Семьдесят процентов пропавших уходят добровольно; это тоже она мне сказала. А еще я знаю, что Эстер ищет новую соседку – хочет меня заменить. Пораскинув мозгами, я прихожу к выводу: исчезновение Эстер как-то связано со мной и моей небрежностью. Я уже поняла, что я – никудышная соседка. Да, возможно, я в чем-то виновата, но лучше мне не становится. Эстер как будто врезала мне ногой в зубы. Оказывается, она хочет меня выставить…

Но я не могу сидеть дома еще два дня и ждать, что Эстер появится, как по волшебству. Мне нужно ходить на работу и надеяться: когда она вернется, мы все обсудим. Если она вернется.

Утром в понедельник я сажусь на двадцать второй автобус и еду в центр. Сама не знаю, почему я решила надеть короткую юбку. На каждой автобусной остановке – а автобус останавливается буквально на каждом перекрестке – двери открываются, и в салон врывается морозный ноябрьский воздух и нападает на мои голые ноги.
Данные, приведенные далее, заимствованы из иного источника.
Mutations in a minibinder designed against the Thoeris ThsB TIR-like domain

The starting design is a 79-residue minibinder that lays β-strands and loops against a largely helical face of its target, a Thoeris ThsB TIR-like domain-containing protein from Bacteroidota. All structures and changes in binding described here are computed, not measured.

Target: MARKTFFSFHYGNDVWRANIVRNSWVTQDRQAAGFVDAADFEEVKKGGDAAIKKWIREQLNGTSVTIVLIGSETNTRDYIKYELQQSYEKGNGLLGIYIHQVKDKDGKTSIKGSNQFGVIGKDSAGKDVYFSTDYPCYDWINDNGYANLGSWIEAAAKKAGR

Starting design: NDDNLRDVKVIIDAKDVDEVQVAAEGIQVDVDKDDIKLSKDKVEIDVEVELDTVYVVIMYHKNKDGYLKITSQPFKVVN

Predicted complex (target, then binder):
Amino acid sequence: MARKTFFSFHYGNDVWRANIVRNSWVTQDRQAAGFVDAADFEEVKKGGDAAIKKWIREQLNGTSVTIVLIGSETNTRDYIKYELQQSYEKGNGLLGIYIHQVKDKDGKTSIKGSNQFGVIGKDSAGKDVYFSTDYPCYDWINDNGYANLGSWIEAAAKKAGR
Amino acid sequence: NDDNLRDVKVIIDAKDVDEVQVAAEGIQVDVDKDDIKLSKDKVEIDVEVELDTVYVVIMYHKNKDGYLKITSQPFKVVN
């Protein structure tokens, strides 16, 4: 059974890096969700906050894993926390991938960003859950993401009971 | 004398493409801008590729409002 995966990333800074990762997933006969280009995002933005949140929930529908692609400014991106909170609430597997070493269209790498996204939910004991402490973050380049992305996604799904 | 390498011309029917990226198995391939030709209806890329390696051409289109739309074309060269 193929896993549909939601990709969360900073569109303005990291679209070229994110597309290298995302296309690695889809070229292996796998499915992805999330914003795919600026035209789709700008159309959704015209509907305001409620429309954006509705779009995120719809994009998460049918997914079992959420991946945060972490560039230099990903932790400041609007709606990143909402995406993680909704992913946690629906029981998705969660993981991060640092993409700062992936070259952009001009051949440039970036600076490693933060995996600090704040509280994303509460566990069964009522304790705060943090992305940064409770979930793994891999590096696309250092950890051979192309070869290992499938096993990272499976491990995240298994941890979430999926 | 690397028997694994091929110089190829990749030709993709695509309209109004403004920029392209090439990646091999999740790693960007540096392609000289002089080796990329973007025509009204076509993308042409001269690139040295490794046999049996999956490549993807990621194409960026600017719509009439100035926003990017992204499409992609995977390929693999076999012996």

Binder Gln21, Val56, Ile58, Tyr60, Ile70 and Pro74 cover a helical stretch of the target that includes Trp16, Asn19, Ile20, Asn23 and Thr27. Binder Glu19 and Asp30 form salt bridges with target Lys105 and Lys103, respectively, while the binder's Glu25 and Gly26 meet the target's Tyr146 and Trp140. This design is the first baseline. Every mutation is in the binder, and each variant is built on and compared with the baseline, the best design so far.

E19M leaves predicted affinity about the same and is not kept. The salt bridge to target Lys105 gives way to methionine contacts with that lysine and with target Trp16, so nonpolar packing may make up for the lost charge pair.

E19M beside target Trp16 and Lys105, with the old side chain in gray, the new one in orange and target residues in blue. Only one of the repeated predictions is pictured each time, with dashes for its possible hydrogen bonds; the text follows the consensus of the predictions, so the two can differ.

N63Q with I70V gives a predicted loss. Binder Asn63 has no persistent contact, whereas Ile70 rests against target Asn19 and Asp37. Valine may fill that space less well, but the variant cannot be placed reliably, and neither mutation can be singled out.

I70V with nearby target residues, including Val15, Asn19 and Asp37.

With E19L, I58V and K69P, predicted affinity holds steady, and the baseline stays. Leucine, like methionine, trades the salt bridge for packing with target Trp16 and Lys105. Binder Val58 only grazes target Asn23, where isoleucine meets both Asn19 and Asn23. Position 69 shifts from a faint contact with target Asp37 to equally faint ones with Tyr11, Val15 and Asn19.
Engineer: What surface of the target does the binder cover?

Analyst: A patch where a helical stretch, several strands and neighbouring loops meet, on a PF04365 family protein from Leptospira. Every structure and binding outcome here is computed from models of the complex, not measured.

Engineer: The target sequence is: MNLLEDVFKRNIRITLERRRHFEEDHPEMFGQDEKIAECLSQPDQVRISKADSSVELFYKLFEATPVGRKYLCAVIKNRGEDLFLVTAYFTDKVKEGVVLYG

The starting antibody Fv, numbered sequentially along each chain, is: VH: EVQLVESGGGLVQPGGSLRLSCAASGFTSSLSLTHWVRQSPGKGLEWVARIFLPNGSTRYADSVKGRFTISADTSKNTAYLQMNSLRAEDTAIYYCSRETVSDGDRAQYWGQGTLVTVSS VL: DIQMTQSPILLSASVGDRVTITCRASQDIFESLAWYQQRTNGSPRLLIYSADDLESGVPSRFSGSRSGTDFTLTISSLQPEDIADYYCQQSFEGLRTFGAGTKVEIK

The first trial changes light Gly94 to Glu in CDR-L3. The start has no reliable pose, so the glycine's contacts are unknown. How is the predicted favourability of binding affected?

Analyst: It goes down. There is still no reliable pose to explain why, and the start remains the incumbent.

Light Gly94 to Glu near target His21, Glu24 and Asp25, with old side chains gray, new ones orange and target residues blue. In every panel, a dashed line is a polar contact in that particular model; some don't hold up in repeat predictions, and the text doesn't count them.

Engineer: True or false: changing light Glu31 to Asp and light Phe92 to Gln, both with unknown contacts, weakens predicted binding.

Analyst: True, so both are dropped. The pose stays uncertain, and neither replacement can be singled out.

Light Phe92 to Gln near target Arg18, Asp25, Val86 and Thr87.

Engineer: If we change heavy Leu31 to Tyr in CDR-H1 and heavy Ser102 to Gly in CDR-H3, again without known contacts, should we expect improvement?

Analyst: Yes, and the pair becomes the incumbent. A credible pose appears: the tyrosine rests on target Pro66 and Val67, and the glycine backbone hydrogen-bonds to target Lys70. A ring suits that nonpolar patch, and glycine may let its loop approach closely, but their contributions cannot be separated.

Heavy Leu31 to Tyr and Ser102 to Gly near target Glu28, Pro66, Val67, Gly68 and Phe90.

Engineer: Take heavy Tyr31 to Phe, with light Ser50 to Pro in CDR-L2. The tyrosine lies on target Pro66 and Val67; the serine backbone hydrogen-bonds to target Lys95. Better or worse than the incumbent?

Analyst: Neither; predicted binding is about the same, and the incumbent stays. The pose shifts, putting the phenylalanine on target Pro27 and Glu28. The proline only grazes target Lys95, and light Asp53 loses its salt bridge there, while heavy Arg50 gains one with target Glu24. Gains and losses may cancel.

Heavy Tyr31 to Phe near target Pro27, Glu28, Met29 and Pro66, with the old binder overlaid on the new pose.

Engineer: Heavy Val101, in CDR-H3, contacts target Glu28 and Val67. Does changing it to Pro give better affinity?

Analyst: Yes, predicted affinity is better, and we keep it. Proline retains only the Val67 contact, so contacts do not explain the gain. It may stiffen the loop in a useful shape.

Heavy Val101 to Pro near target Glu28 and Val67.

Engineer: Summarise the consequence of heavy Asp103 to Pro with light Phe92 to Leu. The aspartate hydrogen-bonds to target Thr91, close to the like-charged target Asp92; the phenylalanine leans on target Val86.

На мне колготки, не поймите меня неправильно, но тонкие колготки совершенно не защищают от безжалостного ветра в Городе ветров, как называют Чикаго. В сумке у меня туфли-лодочки, на ногах – спортивные туфли; я воплощение работающей женщины. Видела бы меня сейчас моя мать! Она бы гордилась мною.
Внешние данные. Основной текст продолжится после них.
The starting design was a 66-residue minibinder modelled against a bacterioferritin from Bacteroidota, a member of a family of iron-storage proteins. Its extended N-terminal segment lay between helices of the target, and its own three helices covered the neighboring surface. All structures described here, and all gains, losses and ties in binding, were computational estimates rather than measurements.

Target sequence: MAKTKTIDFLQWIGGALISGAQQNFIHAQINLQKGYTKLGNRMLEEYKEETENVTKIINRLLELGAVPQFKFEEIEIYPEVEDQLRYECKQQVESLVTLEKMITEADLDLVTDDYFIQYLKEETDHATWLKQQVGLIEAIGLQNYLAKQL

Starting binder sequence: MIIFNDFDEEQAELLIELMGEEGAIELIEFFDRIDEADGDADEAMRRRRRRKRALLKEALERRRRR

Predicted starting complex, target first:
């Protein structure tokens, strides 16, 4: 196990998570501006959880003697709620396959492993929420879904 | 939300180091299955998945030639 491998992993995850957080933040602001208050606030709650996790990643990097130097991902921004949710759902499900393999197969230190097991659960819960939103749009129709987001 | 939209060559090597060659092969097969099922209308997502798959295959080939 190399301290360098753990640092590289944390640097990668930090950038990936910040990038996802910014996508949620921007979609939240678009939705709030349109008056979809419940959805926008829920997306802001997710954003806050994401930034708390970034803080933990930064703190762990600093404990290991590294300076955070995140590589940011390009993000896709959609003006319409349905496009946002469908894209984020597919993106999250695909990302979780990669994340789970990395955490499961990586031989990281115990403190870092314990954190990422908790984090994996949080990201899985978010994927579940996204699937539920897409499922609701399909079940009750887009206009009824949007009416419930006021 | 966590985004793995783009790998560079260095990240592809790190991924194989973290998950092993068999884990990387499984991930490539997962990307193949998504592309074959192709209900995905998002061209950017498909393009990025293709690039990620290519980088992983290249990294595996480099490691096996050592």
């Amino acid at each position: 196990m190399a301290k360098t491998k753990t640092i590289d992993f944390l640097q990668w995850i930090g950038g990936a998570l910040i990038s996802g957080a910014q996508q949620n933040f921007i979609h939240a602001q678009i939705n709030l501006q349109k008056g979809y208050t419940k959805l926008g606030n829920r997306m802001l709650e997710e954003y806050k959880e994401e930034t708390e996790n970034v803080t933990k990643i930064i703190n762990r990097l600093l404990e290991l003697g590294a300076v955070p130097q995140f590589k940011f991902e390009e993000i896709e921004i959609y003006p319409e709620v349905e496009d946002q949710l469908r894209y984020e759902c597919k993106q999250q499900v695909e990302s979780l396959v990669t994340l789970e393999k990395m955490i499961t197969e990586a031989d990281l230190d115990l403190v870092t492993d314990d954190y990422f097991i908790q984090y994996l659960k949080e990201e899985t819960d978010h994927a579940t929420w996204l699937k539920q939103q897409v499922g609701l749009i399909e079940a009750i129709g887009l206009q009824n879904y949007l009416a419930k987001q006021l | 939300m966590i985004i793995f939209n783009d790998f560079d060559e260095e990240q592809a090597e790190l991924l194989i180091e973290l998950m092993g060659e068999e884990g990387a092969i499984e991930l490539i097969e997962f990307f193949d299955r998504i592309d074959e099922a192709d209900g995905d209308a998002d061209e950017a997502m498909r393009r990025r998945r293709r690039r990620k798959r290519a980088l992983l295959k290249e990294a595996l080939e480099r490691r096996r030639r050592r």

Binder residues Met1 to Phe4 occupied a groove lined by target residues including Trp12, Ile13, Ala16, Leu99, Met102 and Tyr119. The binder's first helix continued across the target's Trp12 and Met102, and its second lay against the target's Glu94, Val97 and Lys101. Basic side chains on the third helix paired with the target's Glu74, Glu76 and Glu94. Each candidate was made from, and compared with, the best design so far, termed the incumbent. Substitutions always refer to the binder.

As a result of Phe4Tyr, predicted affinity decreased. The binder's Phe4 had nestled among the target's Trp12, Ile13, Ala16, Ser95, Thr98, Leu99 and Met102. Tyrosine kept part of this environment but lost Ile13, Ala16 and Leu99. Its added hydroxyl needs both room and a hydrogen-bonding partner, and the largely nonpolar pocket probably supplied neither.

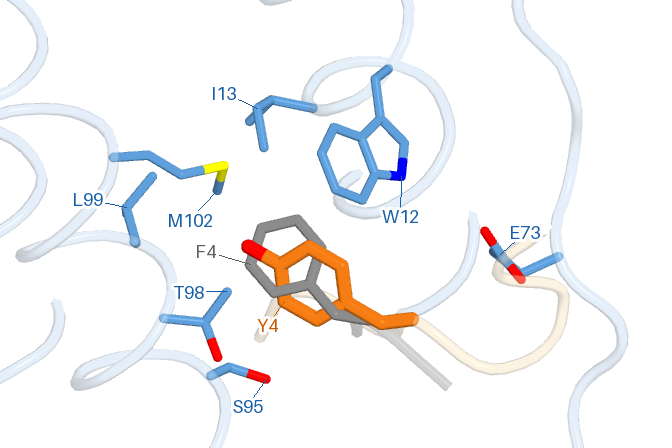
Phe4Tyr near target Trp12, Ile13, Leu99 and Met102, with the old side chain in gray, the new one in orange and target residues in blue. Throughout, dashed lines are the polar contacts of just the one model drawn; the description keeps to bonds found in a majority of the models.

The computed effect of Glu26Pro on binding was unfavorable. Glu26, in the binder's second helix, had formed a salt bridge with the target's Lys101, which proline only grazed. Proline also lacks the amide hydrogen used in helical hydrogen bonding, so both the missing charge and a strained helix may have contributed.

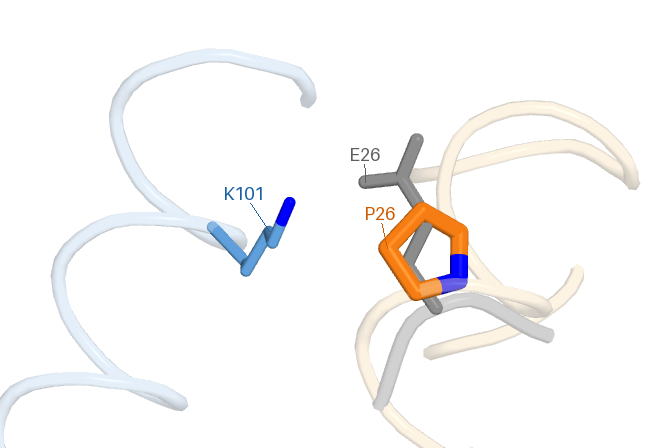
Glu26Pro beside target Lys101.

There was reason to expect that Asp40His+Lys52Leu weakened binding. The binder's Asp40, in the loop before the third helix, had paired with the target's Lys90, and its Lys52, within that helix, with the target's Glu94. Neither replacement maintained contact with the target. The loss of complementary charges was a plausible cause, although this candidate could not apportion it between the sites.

На мне наушники, в планшете, лежащем на коленях, играет музыка. По крайней мере, музыка заслоняет меня от кашля, чихания и сопения окружающих пассажиров. Я даже могу притвориться, будто меня здесь нет, хотя ласковый голос Сэма Смита, который уговаривает меня остаться, – совсем не плохое начало дня. Какой-то болван приоткрыл окошко, и температура в салоне автобуса стремительно падает. Я плотнее укутываюсь в куртку и рявкаю на сидящего сзади мужчину, чтобы перестал трогать мои волосы. Я вижу его уже не в первый раз. Это бездомный, бродяга; наверное, все, что насобирал на улицах, потратил на билет, чтобы хоть немного погреться. Не потому, что ему некуда ехать, а потому, что он никуда не едет. Он катается на автобусе, потому что в автобусе тепло. Едет, пока его не выгоняет водитель, а потом сходит. Клянчит еще денег и, как только набирает еще два доллара, платит за проезд и снова катается.

Мне его немного жаль. Совсем немного.

Но если он еще раз до меня дотронется, я пересяду.